I know this is Mother's Day, and I love my mother and reserve the right to write about her at some point in the future. But the last thing we need is another sappy Mother's Day column.

What frightens me most is not the possibility of Roe v. Wade being overturned, but the realization that our Supreme Court is just another political body where first principles and sacred charges are publicly invoked and privately ignored.

I don't care about who is or isn't in the Rock and Roll Hall of Fame; aspiring to be in the Rock and Roll Hall of Fame ought to disqualify you from getting in.

It is sad that so many of us are blind to the obvious life-expanding benefits of a genuinely broad-minded and open-hearted education designed to do more than increase the revenue-generating power of its students.

It's also sad that we still cannot expect people in positions of public trust to always tell the truth when faced with embarrassing and inconvenient circumstances.

And, no, Topgolf is not real golf.

I don't feel compelled to lean on every hot button that presents itself. Which sometimes is a problem for my friend, who wants me to write about X.

"Somebody needs to hold them accountable," he says.

I point out there have been stories in the newspaper about the situation he's so upset about.

"They're being held accountable," I say. And they are--or will be. We have reporters who are requesting documents and asking questions. They hear the same gossip we hear. They are working on telling the story. At some point it will be told, and there will be a complement of facts to work with.

I tell my friend that, knowing what I know, which is no more than he knows, that it looks like someone isn't being as transparent as they should be, and that there's more to this particular story than press releases will admit.

But I don't see what good it would do to wade in armed with only feelings and instinct. I could write a speculative rant; I could loudly ask the same questions that other people are asking. But I don't want to.

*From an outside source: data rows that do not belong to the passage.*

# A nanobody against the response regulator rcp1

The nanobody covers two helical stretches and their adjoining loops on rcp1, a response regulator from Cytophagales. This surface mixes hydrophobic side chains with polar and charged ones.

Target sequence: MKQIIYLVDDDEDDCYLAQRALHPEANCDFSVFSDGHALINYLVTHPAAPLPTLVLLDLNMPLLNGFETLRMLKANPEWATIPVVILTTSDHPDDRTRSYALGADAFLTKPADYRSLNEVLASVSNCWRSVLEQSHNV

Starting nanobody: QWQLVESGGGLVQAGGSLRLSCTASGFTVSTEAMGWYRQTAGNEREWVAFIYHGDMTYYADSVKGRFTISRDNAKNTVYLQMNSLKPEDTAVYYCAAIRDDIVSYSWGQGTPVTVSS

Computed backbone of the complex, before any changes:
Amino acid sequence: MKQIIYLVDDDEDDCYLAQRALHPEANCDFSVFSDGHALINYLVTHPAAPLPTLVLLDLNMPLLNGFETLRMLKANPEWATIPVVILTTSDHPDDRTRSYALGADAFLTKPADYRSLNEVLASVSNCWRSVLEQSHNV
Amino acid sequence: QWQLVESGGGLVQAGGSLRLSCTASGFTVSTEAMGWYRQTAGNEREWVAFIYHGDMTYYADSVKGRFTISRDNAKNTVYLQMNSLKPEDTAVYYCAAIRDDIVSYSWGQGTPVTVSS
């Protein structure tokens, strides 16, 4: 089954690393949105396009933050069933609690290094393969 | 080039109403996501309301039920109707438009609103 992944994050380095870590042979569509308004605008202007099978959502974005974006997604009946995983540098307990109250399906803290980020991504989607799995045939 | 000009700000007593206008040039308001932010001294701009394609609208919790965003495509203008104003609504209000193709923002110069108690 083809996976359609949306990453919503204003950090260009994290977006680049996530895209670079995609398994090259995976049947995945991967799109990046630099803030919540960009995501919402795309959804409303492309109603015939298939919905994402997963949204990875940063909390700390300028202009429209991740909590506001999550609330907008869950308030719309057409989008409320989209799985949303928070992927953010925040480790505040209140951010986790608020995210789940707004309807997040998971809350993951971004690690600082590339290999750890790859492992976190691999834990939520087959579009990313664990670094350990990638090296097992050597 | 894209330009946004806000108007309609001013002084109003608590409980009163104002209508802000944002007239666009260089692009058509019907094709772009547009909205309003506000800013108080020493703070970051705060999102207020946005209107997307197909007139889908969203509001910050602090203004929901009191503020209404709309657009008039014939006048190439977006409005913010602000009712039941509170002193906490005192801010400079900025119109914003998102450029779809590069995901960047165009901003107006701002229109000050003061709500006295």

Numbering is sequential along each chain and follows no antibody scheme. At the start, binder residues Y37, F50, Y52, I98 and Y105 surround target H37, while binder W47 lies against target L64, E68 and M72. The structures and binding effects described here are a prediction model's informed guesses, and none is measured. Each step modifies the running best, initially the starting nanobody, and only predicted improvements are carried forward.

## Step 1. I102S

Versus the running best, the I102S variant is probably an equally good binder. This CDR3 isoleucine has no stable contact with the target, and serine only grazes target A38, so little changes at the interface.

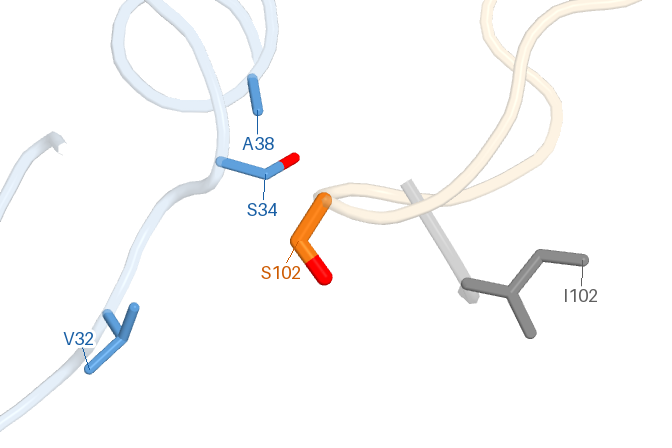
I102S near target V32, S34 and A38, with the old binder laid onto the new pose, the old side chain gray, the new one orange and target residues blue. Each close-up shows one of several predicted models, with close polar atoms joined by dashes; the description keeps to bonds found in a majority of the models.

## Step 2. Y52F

I'd rather reserve judgment, wait and see how things play out. I'm not on a television shout show or a podcast where I'm expected to have five hot takes per episode. I have the luxury of not having to offer an opinion on the issue that has my friend outraged, and I'm willing to hold off unloading my imperfectly informed opinion until I am comfortable that it's sorted in my mind.

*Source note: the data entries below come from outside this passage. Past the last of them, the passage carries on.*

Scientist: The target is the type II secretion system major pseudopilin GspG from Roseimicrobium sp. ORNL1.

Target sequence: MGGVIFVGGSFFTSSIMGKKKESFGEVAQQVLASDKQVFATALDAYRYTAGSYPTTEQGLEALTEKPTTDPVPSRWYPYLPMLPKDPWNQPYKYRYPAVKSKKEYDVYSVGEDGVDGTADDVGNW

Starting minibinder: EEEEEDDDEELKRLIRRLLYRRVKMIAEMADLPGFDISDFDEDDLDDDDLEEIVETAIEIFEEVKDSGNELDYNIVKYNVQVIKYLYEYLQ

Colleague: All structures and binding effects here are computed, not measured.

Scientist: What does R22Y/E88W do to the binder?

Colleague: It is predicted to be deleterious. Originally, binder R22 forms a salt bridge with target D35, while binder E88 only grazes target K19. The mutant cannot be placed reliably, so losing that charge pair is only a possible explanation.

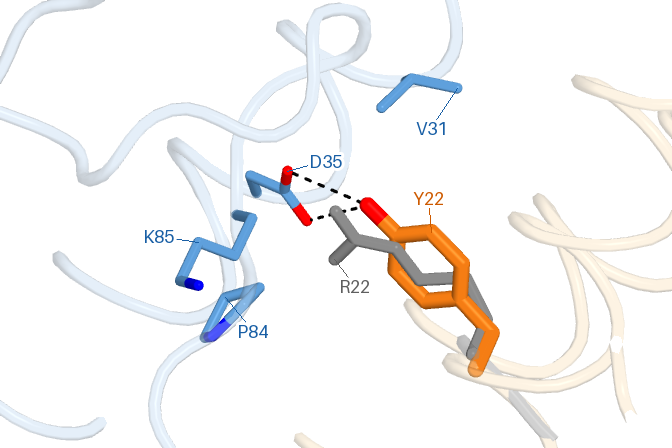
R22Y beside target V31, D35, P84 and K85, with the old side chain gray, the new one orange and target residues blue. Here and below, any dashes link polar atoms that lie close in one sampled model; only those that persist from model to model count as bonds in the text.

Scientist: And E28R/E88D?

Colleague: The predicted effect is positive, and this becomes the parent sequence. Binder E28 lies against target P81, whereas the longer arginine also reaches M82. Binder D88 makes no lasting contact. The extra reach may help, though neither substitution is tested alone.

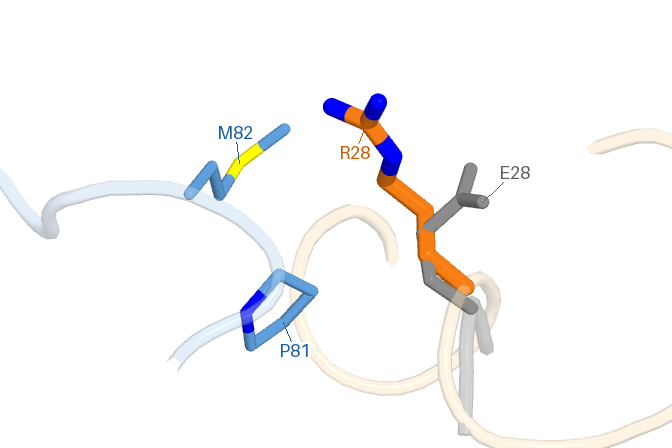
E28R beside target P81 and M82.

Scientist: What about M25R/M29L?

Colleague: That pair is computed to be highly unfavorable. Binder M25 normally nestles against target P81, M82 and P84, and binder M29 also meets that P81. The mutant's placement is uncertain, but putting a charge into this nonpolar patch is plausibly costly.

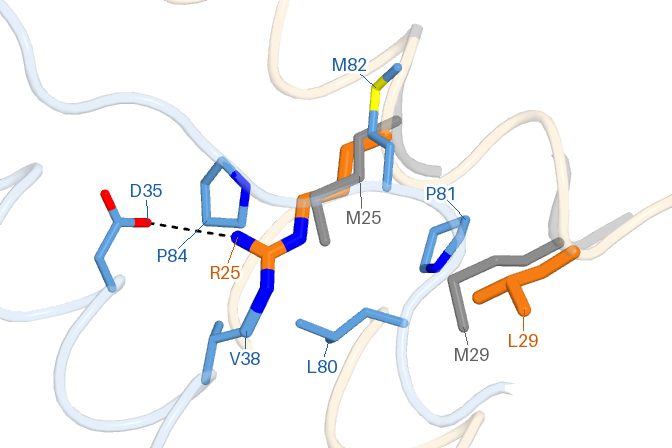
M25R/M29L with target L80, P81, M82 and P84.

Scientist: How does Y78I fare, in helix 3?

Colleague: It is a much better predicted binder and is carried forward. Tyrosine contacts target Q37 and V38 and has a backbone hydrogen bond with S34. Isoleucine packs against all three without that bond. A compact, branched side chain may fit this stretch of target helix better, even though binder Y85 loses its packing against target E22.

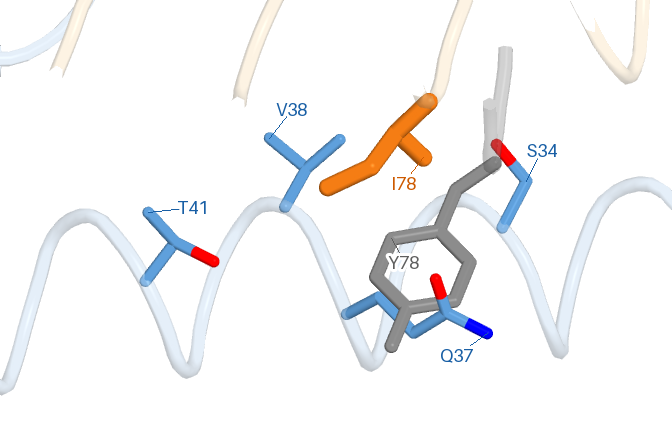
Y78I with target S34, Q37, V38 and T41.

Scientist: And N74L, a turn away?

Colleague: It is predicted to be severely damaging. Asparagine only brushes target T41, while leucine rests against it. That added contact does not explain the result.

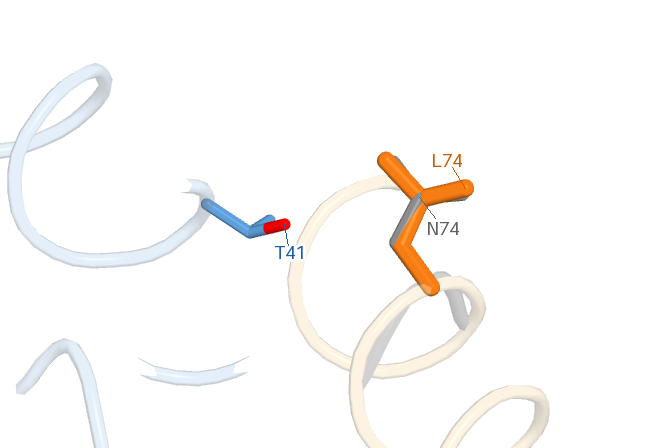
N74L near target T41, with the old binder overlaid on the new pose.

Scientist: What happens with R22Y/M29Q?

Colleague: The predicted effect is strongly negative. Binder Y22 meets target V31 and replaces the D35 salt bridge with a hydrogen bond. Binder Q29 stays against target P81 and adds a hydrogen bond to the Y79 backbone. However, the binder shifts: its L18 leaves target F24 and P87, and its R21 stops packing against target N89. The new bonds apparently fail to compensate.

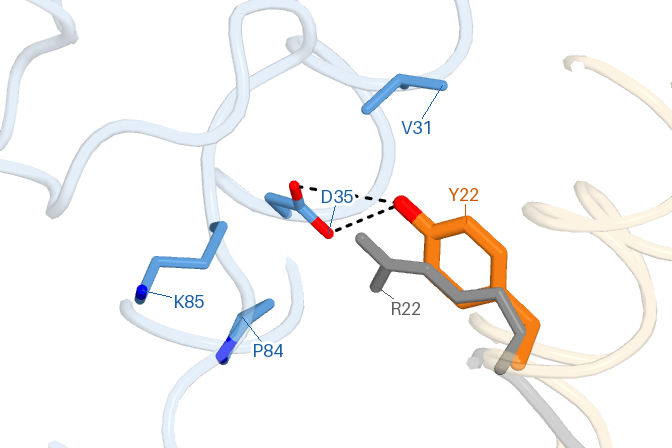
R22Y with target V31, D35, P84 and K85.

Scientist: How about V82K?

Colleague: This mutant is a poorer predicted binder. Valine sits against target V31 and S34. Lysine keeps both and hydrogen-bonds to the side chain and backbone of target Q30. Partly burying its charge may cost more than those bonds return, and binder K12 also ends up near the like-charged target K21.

"But isn't it your job to have opinions?" he asks.

It is a good question. He's right, but there is a quality control component to my job. Not just any opinion should make the cut. Even in this digital age, this real estate is pretty valuable; some people would pay for the privilege of publishing 1,000 or so words in the Sunday Perspective section of this newspaper.

So by my reckoning, if I write a trash column, I've wasted not only readers' time but my boss' money. And not just the money he's paying me, but the money he's forgoing by not allowing someone else to use this space to try to sell you something.

So I try to avoid writing trash columns.

It's not always possible--everyone writes a trash column every now and then--and most days I worry about whether what I've produced is good enough. Some days you just have to take the shot, even if you know it's not a high percentage one. (What's really bad about trash columns is it usually takes just as long or longer to write them.)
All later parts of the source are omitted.